Twitter is caught in controversy again for possibly trying to mislead people about a recent study that doesn’t fit the narrative of pro-vaccine propaganda pushers that the COVID vaccine is safe. The last time this happened Twitter falsely labeled an obituary of woman named Jessica Wilson who died from a COVID vaccine side effect as “misleading information”. This time people believe Twitter falsely labeled an American Heart Association mRNA vaccine study as an “unsafe” link.
If you don’t know by now Twitter seems to be a very biased place when it comes to COVID vaccine information. They regularly “fact check” anything anti-vaccine, ban people who question the vaccine’s safety, and of course label real happenings as misleading information. Recently the American Heart Association published a study that showed mRNA COVID Vaccines increase chances of developing heart disease from 11% to 25%. That’s a 14% increase, which is very alarming.
The AHA study is titled: “Abstract 10712: Mrna COVID Vaccines dramatically increases Endothelial Inflammatory Markers and ACS Risk as Measured by the PULS Cardiac Test: a Warning”

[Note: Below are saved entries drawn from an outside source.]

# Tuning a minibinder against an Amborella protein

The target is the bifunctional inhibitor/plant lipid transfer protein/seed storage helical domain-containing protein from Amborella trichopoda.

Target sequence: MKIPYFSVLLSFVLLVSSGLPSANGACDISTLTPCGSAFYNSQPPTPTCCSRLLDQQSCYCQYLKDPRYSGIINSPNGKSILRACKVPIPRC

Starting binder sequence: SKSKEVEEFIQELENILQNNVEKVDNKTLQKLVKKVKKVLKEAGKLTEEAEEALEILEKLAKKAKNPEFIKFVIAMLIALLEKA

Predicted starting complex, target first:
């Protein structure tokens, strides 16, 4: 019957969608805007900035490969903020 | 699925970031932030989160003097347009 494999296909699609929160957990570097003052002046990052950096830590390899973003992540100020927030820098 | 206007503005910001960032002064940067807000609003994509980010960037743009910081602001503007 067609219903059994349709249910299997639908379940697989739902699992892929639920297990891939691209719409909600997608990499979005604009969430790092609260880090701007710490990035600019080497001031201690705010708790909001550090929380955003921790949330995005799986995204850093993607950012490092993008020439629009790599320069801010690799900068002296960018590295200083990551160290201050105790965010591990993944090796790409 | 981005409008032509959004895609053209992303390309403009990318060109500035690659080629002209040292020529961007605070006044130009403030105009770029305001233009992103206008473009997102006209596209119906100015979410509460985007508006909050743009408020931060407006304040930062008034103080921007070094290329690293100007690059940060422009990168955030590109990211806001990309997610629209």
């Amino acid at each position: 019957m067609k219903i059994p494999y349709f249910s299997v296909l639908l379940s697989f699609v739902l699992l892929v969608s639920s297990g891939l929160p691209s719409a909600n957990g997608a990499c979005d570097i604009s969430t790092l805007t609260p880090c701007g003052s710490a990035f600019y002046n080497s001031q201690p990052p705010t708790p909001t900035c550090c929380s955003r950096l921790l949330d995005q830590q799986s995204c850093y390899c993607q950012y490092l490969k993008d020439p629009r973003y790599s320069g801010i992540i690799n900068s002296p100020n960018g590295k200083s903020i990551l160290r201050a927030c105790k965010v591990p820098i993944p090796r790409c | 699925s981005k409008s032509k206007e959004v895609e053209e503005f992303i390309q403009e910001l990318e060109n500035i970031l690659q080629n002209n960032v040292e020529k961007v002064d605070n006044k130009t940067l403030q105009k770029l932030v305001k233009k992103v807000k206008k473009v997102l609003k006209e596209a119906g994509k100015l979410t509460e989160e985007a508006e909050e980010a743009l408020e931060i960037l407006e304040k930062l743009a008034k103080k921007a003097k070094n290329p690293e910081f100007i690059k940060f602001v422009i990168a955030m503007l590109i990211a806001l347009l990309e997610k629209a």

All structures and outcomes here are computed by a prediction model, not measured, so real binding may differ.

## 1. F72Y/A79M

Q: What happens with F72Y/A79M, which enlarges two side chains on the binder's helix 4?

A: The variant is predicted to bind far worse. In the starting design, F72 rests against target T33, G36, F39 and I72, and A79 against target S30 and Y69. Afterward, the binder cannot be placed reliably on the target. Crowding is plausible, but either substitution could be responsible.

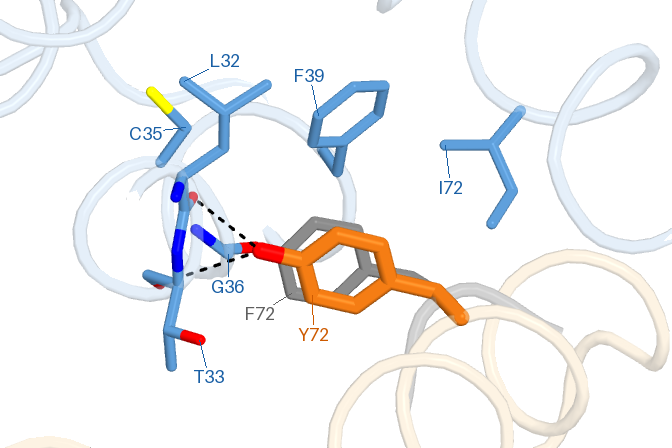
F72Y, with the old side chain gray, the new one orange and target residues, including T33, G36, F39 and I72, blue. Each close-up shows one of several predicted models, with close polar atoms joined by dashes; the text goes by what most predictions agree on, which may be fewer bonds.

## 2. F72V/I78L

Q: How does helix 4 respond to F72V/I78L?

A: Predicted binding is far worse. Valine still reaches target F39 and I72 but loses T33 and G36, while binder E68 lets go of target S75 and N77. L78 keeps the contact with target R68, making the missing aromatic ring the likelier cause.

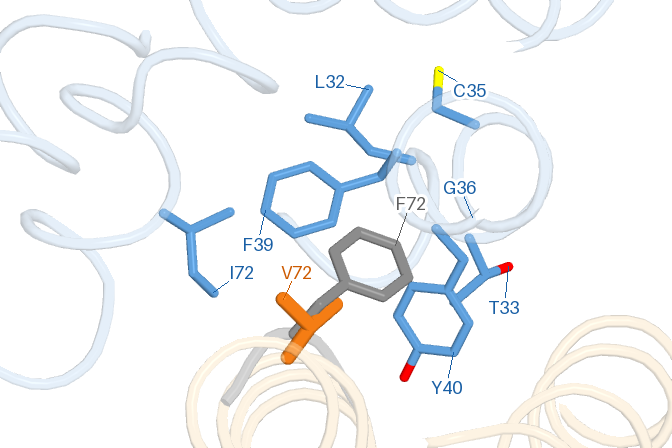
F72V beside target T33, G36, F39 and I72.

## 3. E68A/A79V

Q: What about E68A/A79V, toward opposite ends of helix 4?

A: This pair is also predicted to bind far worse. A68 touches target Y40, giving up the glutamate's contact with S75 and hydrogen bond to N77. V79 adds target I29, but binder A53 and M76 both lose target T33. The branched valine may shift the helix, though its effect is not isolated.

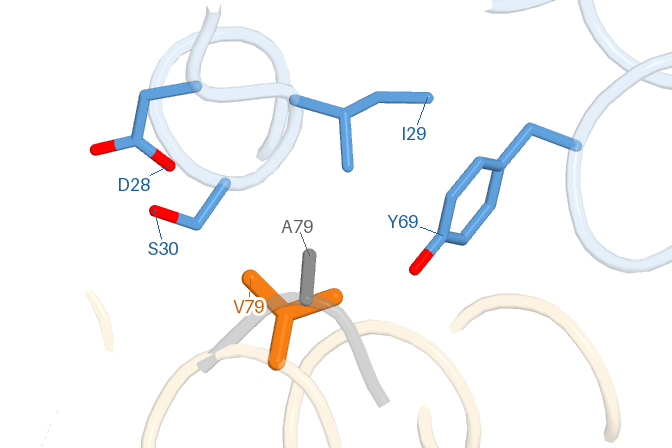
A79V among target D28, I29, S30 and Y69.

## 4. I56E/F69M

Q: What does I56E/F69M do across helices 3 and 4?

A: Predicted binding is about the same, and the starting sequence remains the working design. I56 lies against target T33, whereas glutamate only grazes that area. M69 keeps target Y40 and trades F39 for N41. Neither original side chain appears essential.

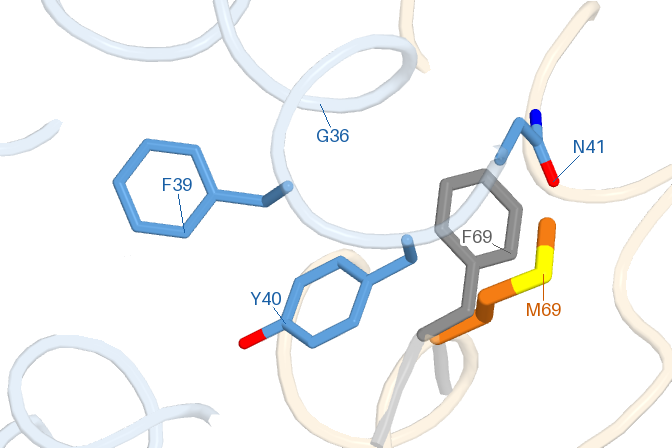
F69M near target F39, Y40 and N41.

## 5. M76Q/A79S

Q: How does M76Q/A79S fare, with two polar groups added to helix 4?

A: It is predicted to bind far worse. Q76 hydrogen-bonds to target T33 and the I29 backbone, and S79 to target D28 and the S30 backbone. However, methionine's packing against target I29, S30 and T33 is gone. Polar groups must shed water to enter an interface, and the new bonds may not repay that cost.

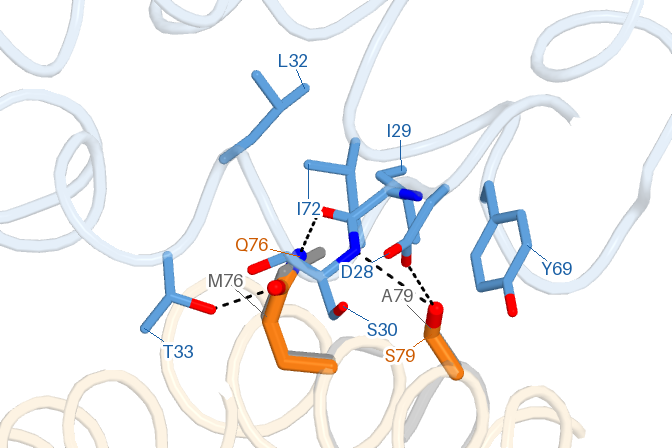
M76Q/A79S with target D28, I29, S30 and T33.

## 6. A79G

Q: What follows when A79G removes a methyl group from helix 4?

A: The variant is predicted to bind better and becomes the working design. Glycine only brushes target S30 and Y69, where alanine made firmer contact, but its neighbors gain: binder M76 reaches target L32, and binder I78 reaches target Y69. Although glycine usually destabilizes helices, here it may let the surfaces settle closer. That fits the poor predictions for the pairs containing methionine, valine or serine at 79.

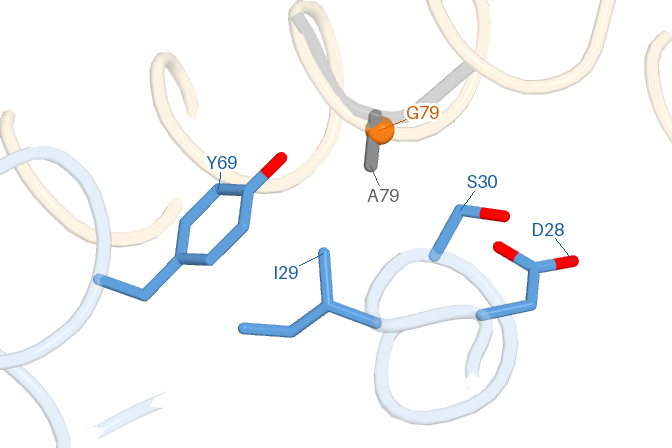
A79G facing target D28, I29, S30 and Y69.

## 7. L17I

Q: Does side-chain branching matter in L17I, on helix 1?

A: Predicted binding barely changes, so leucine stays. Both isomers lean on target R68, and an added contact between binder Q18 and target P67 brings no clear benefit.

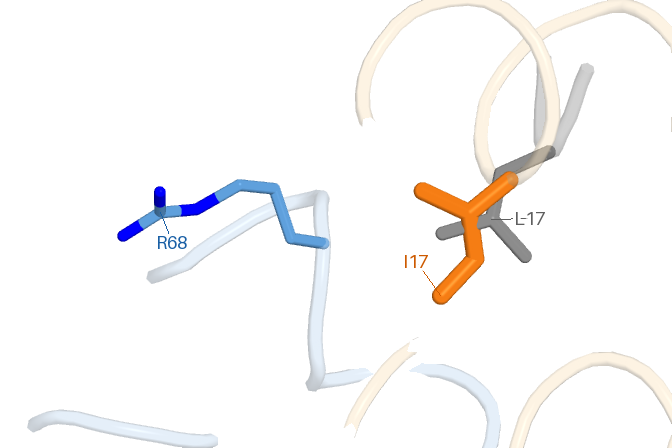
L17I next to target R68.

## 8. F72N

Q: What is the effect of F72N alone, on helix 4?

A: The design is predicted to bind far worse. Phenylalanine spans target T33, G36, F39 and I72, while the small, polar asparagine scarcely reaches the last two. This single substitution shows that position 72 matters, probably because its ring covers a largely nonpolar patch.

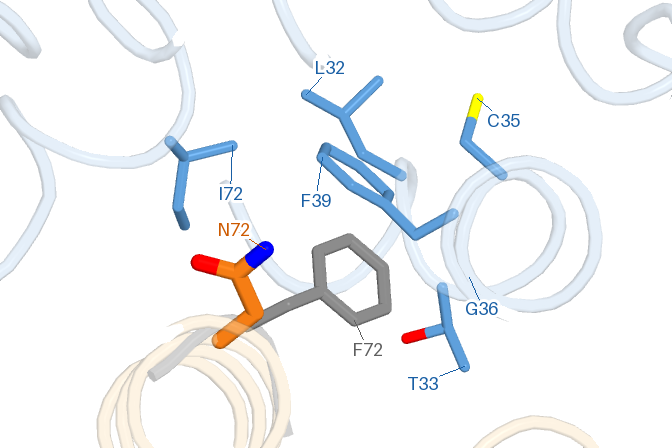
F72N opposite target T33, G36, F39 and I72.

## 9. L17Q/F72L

Why Did Twitter Put ‘Unsafe’ Label American Heart Association’s mRNA Vaccine Warning Study?
Despite this being a valid study from one of the most trusted Heart associations, Twitter labeled American Heart Association’s mRNA COVID vaccine study as an “unsafe or spammy” link. This means when someone clicks a link to the AHA study on Twitter they are taken to the page with a warning before they have to click a second time to be taken to the article, which significantly decreases the click through rate of a Twitter link. Essentially it’s a way to keep people from reading something, and to also discredit it.
It’s alleged that Twitter used the “unsafe” label because the AHA mRNA vaccine study had a few typos and no statistical analyses for significance provided. However, using that unsafe label still doesn’t make sense when you look at the definition in their warning message.

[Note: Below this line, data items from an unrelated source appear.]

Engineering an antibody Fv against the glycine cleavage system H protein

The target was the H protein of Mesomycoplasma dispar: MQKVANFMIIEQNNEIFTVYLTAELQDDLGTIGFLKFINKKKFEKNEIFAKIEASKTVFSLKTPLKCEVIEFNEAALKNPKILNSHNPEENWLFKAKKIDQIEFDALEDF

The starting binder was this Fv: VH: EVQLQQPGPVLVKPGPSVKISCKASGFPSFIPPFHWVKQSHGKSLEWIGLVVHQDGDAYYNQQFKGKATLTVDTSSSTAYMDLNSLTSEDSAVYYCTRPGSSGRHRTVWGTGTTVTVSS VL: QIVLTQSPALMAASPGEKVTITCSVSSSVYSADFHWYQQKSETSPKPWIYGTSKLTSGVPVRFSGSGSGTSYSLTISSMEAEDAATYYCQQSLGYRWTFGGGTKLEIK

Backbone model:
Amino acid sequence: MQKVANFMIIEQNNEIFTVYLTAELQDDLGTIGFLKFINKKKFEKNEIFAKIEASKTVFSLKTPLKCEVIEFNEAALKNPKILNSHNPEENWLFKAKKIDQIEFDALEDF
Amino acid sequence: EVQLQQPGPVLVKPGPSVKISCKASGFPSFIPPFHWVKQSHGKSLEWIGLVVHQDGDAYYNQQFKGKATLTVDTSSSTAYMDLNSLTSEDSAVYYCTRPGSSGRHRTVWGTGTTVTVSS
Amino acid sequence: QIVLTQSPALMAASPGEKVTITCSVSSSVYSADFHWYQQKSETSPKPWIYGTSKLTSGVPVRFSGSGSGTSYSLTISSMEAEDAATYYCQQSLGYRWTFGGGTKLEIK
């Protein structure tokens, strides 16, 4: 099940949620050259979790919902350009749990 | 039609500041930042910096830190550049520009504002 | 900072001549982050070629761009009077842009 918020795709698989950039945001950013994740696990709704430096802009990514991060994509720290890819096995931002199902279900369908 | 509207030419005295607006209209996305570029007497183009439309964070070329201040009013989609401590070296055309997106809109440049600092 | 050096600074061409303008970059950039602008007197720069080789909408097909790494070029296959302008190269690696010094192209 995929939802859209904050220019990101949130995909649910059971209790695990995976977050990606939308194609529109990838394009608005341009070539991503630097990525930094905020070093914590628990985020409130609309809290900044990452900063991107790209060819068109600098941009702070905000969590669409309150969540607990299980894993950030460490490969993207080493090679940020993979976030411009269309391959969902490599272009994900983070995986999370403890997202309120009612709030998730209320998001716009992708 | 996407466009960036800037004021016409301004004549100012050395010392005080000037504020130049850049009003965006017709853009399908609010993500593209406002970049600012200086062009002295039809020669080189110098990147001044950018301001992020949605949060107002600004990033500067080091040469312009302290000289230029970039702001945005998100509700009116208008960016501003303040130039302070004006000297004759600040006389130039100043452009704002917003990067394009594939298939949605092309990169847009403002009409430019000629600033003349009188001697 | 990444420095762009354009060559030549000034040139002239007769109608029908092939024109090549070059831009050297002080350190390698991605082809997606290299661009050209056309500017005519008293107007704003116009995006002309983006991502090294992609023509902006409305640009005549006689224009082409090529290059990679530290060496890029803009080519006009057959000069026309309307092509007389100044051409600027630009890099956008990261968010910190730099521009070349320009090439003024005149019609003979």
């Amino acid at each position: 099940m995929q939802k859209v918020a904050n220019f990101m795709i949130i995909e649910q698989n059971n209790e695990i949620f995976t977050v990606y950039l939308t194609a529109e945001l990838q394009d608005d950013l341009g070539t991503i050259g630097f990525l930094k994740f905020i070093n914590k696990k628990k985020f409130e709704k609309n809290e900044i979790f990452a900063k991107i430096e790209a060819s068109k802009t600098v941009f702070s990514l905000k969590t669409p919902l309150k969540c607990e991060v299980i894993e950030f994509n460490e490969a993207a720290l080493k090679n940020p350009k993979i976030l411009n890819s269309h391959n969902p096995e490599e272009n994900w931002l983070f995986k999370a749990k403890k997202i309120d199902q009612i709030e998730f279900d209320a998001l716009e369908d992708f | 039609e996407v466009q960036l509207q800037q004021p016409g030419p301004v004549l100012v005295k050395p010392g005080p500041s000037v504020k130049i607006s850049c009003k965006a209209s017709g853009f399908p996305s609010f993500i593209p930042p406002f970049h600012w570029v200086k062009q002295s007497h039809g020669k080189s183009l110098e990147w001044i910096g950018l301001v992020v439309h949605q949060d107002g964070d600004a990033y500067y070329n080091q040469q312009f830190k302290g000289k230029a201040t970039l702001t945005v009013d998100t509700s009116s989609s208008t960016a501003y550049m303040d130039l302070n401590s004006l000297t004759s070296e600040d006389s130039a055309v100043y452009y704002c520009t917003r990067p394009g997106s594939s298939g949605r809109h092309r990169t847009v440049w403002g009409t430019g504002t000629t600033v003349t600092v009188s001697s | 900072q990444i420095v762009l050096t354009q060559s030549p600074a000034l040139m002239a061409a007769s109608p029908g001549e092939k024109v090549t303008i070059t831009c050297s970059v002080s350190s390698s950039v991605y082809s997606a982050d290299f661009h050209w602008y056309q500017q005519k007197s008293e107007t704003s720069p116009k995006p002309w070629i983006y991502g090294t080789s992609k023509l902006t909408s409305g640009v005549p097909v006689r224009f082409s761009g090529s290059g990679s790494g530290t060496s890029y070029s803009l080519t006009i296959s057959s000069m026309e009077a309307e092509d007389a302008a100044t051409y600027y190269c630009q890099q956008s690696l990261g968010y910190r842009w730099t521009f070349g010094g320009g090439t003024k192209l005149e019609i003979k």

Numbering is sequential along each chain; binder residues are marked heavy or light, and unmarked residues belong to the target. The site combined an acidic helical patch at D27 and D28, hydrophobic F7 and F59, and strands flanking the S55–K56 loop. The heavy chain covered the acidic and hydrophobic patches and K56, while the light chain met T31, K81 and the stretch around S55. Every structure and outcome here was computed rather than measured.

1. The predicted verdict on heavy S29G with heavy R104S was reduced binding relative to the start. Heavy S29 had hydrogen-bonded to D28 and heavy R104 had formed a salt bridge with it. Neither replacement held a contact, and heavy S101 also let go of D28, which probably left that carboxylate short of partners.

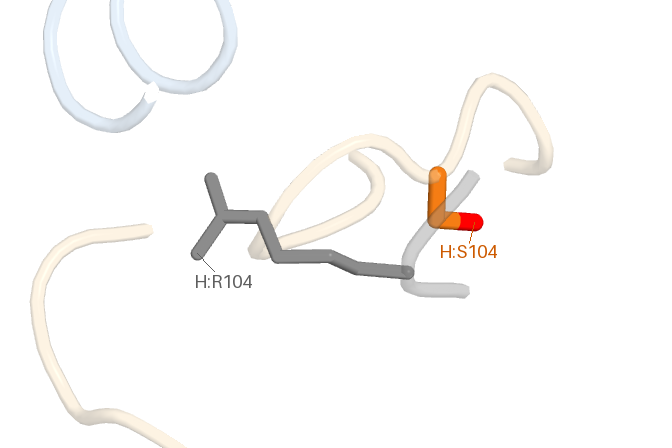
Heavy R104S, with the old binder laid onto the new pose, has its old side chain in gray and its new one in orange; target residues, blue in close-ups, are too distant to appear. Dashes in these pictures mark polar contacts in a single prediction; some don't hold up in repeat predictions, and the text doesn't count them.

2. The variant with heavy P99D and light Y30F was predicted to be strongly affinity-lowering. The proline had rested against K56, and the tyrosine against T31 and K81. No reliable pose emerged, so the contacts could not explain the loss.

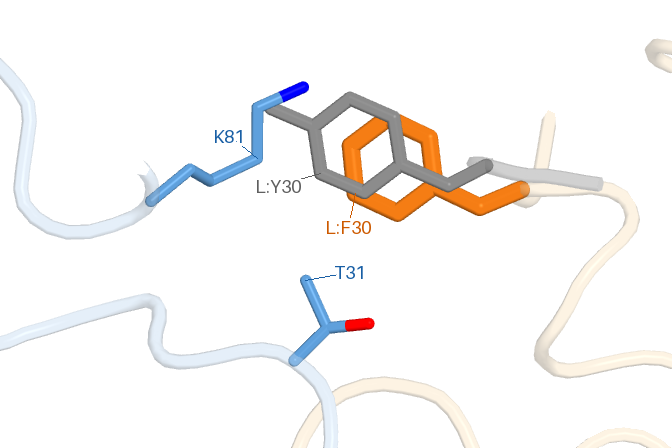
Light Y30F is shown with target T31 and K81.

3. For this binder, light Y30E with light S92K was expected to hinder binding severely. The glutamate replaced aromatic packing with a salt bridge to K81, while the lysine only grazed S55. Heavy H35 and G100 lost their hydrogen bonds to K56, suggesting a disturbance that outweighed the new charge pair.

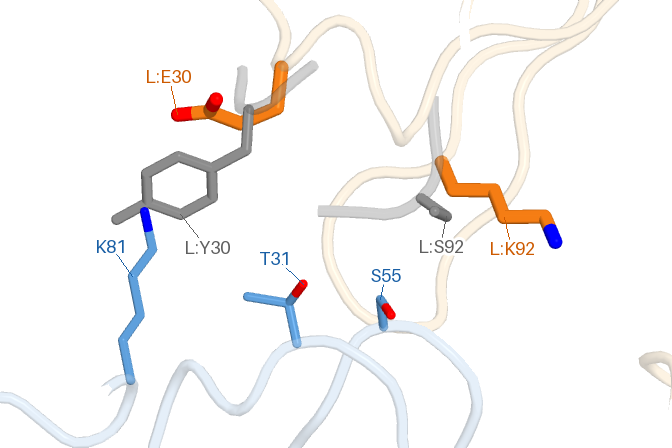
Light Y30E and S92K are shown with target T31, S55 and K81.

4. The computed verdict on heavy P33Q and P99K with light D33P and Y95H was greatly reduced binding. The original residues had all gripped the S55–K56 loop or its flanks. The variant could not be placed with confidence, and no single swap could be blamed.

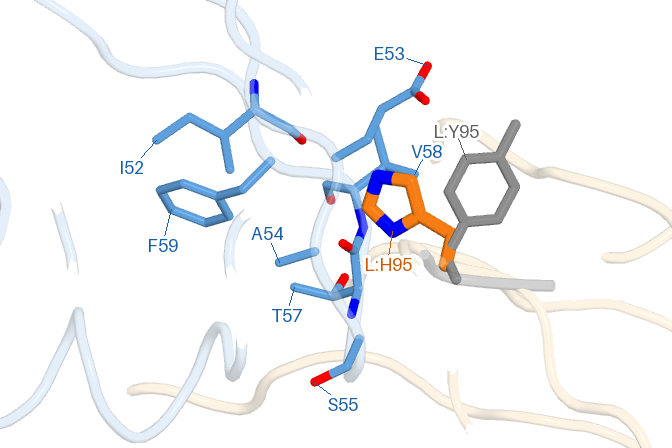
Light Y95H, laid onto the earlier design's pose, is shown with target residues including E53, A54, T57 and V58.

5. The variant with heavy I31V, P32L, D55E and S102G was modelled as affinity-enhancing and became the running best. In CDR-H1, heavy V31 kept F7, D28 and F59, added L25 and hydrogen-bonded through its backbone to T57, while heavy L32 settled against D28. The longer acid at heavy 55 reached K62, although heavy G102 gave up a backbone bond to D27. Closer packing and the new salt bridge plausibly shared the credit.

To be qualified as an “unsafe” link on Twitter one or more of these criteria have to be met:
It has to be a spammy link that misleads or disrupts experience, violent or misleading content that leads to real world harm, or a malicious website that steals people’s information or harms their electronic device.
It’s easy to see that none of these would apply American Heart Association’s mRNA vaccines warning.
Take a look at the tweet below.
When you click the link in the tweet above you are shown this warning message. Notice how the “back to previous page” button is very big, but the “continue” button is a small word. It’s a perfect way to stop people from clicking a potentially harmful link, but also a great way to stop people from clicking something you don’t want them to read.
Is Twitter Trying to Hide the Truth About American Heart Association’s mRNA COVID Vaccine Warning Study?
If this same AHA study showed that mRNA vaccines didn’t affect your heart would Twitter have labeled it as “unsafe”? Based on their track record they probably wouldn’t have, and also would have likely promoted it on their front page.
American Heart Association’s mRNA COVID vaccine warning makes you wonder if vaccine mandates really could be the cause of the drastic increase of FIFA soccer player’s collapsing on the field in 2021.